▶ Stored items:
★ ★ ★

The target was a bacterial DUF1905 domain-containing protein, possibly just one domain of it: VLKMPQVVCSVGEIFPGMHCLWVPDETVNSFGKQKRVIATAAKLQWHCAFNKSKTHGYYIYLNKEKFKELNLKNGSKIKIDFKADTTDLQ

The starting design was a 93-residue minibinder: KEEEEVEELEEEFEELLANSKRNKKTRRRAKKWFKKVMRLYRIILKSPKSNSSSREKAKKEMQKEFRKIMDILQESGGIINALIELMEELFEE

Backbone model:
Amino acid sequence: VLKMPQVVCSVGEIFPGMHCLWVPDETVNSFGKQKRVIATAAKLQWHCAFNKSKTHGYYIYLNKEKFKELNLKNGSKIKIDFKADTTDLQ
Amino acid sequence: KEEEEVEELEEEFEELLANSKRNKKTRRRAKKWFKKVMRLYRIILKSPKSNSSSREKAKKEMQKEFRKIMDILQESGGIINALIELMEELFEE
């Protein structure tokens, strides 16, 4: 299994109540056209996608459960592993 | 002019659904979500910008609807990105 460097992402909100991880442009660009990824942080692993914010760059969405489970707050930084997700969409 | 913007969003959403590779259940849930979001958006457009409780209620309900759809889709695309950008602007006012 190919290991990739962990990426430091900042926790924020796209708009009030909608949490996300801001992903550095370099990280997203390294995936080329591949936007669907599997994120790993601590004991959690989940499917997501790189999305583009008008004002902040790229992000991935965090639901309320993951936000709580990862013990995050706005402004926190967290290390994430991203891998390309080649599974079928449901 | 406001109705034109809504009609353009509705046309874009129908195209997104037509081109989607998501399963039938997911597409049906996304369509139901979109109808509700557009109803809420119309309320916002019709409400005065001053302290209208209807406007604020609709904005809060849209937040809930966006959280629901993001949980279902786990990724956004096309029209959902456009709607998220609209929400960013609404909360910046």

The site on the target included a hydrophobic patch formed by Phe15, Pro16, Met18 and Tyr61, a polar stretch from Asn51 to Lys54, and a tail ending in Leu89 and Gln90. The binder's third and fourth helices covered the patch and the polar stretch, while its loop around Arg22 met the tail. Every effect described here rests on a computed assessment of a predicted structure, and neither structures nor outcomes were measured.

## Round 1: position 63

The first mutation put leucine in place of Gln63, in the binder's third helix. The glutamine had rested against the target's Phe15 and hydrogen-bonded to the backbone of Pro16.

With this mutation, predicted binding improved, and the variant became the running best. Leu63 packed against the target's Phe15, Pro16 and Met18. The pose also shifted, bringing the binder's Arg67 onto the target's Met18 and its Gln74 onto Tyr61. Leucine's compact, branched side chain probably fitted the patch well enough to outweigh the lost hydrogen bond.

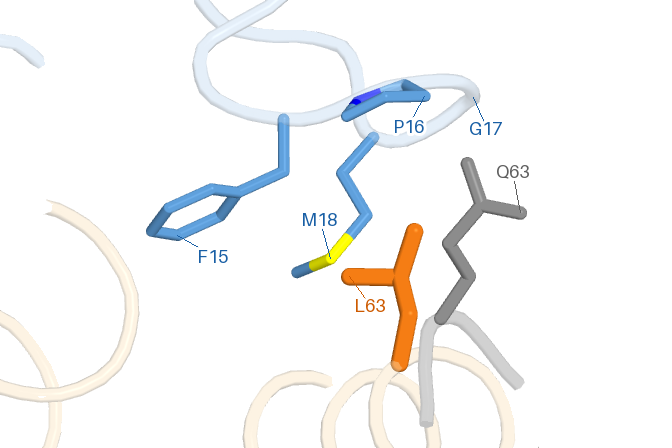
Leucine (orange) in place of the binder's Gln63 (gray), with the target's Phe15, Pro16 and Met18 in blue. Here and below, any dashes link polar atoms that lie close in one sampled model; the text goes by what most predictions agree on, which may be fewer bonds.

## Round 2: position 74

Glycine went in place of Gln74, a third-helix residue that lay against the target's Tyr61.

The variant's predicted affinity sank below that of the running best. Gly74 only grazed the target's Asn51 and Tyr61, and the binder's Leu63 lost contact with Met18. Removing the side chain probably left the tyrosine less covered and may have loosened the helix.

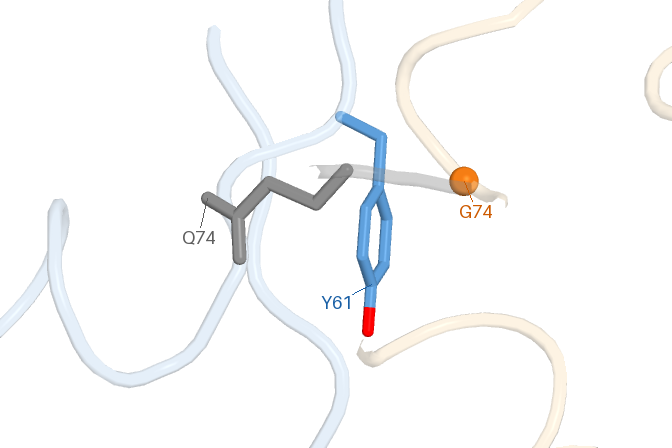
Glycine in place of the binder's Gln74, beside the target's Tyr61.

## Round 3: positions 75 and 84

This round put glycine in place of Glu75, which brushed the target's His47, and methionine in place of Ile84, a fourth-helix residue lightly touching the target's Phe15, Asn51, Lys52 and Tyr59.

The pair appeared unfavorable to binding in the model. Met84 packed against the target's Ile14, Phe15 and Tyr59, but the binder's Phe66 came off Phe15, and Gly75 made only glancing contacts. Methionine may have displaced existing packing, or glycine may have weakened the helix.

★ ★ ★

▶ What the task requires: Word for word, restate the lines above from the one with "Leucine (orange) in" through the one with "This round put", keeping both ends and dropping the pictures.

▶ Exercise result:
Leucine (orange) in place of the binder's Gln63 (gray), with the target's Phe15, Pro16 and Met18 in blue. Here and below, any dashes link polar atoms that lie close in one sampled model; the text goes by what most predictions agree on, which may be fewer bonds.

## Round 2: position 74

Glycine went in place of Gln74, a third-helix residue that lay against the target's Tyr61.

The variant's predicted affinity sank below that of the running best. Gly74 only grazed the target's Asn51 and Tyr61, and the binder's Leu63 lost contact with Met18. Removing the side chain probably left the tyrosine less covered and may have loosened the helix.

Glycine in place of the binder's Gln74, beside the target's Tyr61.

## Round 3: positions 75 and 84

This round put glycine in place of Glu75, which brushed the target's His47, and methionine in place of Ile84, a fourth-helix residue lightly touching the target's Phe15, Asn51, Lys52 and Tyr59.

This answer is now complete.